We’ve written many times about the outperformance of active management over passive indexes in the fixed income space. This note will focus on exactly how managers can outperform, which approaches are repeatable and have the potential to work consistently, and which require either exceptional manager selection foresight or fortuitous timing (two things that can be difficult to distinguish even after the fact).
First, what we know: active managers commonly beat indexes. One way to show this is to look at the frequency with which the Bloomberg U.S. Aggregate Bond Index (“Agg”) has underperformed the average active fund (defined as the 50th percentile) within each of the Morningstar U.S. Fund Intermediate Core Bond and Morningstar U.S. Fund Intermediate Core-Plus Bond categories. Based on 120 monthly observations (three-year rolling basis) over the period June 30, 2014–June 30, 2024, the Agg underperformed active core managers 70 times and active core-plus managers 86 times. That means that core managers beat the Agg nearly 60% of the time, while their core-plus counterparts outperformed over 70% of the time. (There is no assurance that this outperformance will continue in the future.)
But active approaches can differ, leading to different results. Because there are two major drivers of risk in core fixed income, duration and credit, and in light of recent high-profile underperformance of large managers due to duration, we separated the return profiles of active managers in the Core category into those that have active duration positions of larger than one year (let’s call them “duration timers”) and those with positions less than one year. The impact of this categorization on subsequent monthly returns and the volatility of those returns are summarized in Figure 1 over three time periods: the full sample period going back to 2005, the last 10 years, and the last five years.

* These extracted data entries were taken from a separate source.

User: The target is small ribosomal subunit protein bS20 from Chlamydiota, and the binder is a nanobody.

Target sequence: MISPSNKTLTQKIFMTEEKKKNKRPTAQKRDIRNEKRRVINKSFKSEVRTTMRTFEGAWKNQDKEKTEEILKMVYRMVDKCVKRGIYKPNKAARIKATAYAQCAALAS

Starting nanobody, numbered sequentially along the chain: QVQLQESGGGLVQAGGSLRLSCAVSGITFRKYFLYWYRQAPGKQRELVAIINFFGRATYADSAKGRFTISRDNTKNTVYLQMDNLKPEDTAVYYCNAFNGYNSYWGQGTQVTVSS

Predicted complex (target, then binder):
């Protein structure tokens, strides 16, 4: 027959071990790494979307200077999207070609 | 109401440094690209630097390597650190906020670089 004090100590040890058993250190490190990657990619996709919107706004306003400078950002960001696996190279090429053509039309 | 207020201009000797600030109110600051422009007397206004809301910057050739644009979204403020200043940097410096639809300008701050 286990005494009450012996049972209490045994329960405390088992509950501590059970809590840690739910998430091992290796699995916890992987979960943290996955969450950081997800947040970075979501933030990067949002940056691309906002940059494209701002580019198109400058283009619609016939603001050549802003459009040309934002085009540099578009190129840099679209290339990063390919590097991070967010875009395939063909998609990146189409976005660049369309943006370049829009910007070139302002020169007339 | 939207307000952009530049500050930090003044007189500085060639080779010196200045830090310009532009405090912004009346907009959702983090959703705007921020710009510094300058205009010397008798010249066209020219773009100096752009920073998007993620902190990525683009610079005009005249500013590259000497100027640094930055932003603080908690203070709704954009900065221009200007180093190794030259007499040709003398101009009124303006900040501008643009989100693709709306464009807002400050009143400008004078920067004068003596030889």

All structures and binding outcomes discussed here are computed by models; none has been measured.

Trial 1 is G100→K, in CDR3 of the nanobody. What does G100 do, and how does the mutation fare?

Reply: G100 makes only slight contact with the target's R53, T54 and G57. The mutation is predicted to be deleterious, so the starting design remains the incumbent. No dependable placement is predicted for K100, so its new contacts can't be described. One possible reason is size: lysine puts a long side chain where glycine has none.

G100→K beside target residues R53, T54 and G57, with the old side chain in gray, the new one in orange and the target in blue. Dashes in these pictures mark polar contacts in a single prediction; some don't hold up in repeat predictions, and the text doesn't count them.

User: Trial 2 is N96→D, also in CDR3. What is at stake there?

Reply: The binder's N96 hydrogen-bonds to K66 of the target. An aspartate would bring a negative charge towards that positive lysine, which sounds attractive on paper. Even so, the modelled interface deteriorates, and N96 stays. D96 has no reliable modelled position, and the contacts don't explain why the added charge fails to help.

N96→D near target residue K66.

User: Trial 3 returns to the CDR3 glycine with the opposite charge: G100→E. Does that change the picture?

We find that, in most periods, the large duration bets did not lead to significantly larger monthly mean excess returns, and in no periods did the larger duration bets lead to higher median returns. There is a significant positive skew to the results of the duration timers, as evident in the 75th percentile manager excess performance of over 25 basis points (bps) monthly, or over 3% annually, suggesting that skill may exist but unevenly benefits a subset of managers. Further, the penalty for incorrect bets is severe, as we’ve seen in the recent experience of those high-profile mangers. The bottom 25th percentile of duration timers costs around 20 bps per month in excess return loss, or over 2% annually, compared to a modest annual 0.4% excess return loss for the bottom quartile of the limited duration timing cohort.